TASK GOAL
The whole listing is to be restated word for word with no images.

DATA
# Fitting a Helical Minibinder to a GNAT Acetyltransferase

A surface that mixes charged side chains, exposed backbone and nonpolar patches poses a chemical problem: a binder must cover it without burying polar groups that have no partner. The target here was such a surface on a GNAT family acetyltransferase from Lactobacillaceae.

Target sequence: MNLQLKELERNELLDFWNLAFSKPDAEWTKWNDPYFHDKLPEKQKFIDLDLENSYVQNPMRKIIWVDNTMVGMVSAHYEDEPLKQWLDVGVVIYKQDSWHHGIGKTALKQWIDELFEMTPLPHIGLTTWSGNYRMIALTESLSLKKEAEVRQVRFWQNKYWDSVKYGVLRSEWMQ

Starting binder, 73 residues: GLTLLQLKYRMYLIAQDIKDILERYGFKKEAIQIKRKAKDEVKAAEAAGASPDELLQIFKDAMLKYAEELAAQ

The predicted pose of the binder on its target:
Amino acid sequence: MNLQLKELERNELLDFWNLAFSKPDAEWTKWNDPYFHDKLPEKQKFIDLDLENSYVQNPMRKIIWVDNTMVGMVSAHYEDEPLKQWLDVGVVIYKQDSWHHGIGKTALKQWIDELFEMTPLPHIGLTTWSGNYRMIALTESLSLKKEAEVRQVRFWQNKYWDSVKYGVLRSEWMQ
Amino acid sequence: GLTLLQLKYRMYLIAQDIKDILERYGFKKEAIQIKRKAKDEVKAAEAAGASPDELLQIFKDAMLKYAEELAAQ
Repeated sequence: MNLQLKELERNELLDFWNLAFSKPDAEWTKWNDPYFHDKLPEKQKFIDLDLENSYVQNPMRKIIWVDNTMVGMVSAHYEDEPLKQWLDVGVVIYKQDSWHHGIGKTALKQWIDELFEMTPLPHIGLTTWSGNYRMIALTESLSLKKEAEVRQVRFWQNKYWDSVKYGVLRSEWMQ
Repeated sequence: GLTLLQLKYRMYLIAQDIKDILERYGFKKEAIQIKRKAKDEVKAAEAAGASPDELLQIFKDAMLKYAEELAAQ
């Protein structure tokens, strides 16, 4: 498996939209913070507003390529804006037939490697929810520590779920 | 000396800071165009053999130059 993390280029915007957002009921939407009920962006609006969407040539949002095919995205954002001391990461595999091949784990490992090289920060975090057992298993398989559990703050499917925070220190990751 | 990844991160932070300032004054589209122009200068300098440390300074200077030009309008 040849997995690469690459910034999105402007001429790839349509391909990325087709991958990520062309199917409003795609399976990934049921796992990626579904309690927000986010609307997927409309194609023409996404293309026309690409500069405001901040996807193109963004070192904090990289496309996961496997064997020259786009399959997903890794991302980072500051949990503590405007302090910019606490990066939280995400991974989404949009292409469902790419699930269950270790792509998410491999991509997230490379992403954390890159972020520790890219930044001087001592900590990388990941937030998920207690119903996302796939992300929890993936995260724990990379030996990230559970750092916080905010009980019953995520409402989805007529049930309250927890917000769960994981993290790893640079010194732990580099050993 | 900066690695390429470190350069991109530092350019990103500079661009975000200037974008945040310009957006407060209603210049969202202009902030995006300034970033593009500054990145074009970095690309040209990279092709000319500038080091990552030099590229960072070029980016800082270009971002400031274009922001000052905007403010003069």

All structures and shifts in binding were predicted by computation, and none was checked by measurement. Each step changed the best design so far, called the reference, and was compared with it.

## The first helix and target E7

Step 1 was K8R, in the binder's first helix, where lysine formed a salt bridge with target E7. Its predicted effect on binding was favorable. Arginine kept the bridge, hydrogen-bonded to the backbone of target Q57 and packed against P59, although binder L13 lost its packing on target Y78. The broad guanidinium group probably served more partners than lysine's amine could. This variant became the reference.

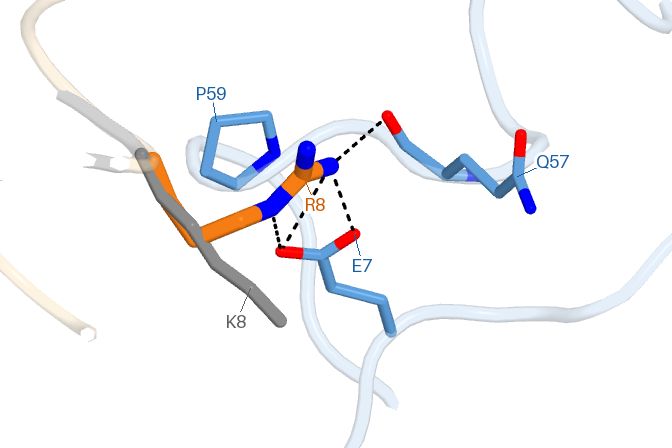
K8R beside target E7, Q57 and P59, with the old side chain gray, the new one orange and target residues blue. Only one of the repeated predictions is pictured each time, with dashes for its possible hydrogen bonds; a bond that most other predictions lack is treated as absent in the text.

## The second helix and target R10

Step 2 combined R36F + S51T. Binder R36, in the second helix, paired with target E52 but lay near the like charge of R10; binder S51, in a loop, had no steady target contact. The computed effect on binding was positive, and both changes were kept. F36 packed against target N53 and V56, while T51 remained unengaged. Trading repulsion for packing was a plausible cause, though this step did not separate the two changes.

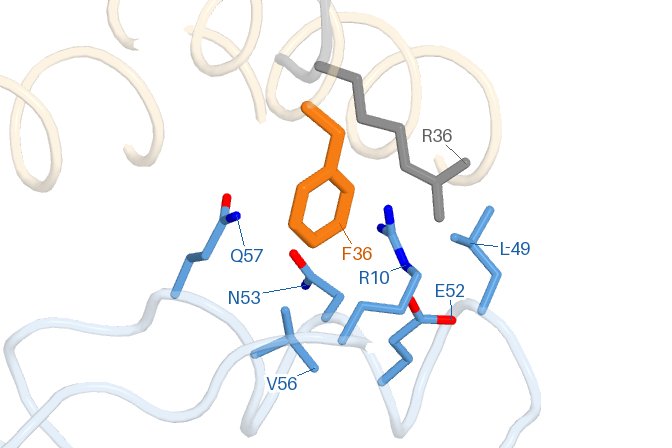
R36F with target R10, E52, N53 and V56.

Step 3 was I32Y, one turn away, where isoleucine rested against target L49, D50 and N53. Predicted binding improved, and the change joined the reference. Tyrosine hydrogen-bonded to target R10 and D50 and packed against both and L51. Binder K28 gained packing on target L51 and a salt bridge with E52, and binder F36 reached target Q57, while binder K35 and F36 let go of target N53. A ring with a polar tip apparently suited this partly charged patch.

SOLUTION FOR THIS EXERCISE
# Fitting a Helical Minibinder to a GNAT Acetyltransferase

A surface that mixes charged side chains, exposed backbone and nonpolar patches poses a chemical problem: a binder must cover it without burying polar groups that have no partner. The target here was such a surface on a GNAT family acetyltransferase from Lactobacillaceae.

Target sequence: MNLQLKELERNELLDFWNLAFSKPDAEWTKWNDPYFHDKLPEKQKFIDLDLENSYVQNPMRKIIWVDNTMVGMVSAHYEDEPLKQWLDVGVVIYKQDSWHHGIGKTALKQWIDELFEMTPLPHIGLTTWSGNYRMIALTESLSLKKEAEVRQVRFWQNKYWDSVKYGVLRSEWMQ

Starting binder, 73 residues: GLTLLQLKYRMYLIAQDIKDILERYGFKKEAIQIKRKAKDEVKAAEAAGASPDELLQIFKDAMLKYAEELAAQ

The predicted pose of the binder on its target:
Amino acid sequence: MNLQLKELERNELLDFWNLAFSKPDAEWTKWNDPYFHDKLPEKQKFIDLDLENSYVQNPMRKIIWVDNTMVGMVSAHYEDEPLKQWLDVGVVIYKQDSWHHGIGKTALKQWIDELFEMTPLPHIGLTTWSGNYRMIALTESLSLKKEAEVRQVRFWQNKYWDSVKYGVLRSEWMQ
Amino acid sequence: GLTLLQLKYRMYLIAQDIKDILERYGFKKEAIQIKRKAKDEVKAAEAAGASPDELLQIFKDAMLKYAEELAAQ
Repeated sequence: MNLQLKELERNELLDFWNLAFSKPDAEWTKWNDPYFHDKLPEKQKFIDLDLENSYVQNPMRKIIWVDNTMVGMVSAHYEDEPLKQWLDVGVVIYKQDSWHHGIGKTALKQWIDELFEMTPLPHIGLTTWSGNYRMIALTESLSLKKEAEVRQVRFWQNKYWDSVKYGVLRSEWMQ
Repeated sequence: GLTLLQLKYRMYLIAQDIKDILERYGFKKEAIQIKRKAKDEVKAAEAAGASPDELLQIFKDAMLKYAEELAAQ
């Protein structure tokens, strides 16, 4: 498996939209913070507003390529804006037939490697929810520590779920 | 000396800071165009053999130059 993390280029915007957002009921939407009920962006609006969407040539949002095919995205954002001391990461595999091949784990490992090289920060975090057992298993398989559990703050499917925070220190990751 | 990844991160932070300032004054589209122009200068300098440390300074200077030009309008 040849997995690469690459910034999105402007001429790839349509391909990325087709991958990520062309199917409003795609399976990934049921796992990626579904309690927000986010609307997927409309194609023409996404293309026309690409500069405001901040996807193109963004070192904090990289496309996961496997064997020259786009399959997903890794991302980072500051949990503590405007302090910019606490990066939280995400991974989404949009292409469902790419699930269950270790792509998410491999991509997230490379992403954390890159972020520790890219930044001087001592900590990388990941937030998920207690119903996302796939992300929890993936995260724990990379030996990230559970750092916080905010009980019953995520409402989805007529049930309250927890917000769960994981993290790893640079010194732990580099050993 | 900066690695390429470190350069991109530092350019990103500079661009975000200037974008945040310009957006407060209603210049969202202009902030995006300034970033593009500054990145074009970095690309040209990279092709000319500038080091990552030099590229960072070029980016800082270009971002400031274009922001000052905007403010003069």

All structures and shifts in binding were predicted by computation, and none was checked by measurement. Each step changed the best design so far, called the reference, and was compared with it.

## The first helix and target E7

Step 1 was K8R, in the binder's first helix, where lysine formed a salt bridge with target E7. Its predicted effect on binding was favorable. Arginine kept the bridge, hydrogen-bonded to the backbone of target Q57 and packed against P59, although binder L13 lost its packing on target Y78. The broad guanidinium group probably served more partners than lysine's amine could. This variant became the reference.

K8R beside target E7, Q57 and P59, with the old side chain gray, the new one orange and target residues blue. Only one of the repeated predictions is pictured each time, with dashes for its possible hydrogen bonds; a bond that most other predictions lack is treated as absent in the text.

## The second helix and target R10

Step 2 combined R36F + S51T. Binder R36, in the second helix, paired with target E52 but lay near the like charge of R10; binder S51, in a loop, had no steady target contact. The computed effect on binding was positive, and both changes were kept. F36 packed against target N53 and V56, while T51 remained unengaged. Trading repulsion for packing was a plausible cause, though this step did not separate the two changes.

R36F with target R10, E52, N53 and V56.

Step 3 was I32Y, one turn away, where isoleucine rested against target L49, D50 and N53. Predicted binding improved, and the change joined the reference. Tyrosine hydrogen-bonded to target R10 and D50 and packed against both and L51. Binder K28 gained packing on target L51 and a salt bridge with E52, and binder F36 reached target Q57, while binder K35 and F36 let go of target N53. A ring with a polar tip apparently suited this partly charged patch.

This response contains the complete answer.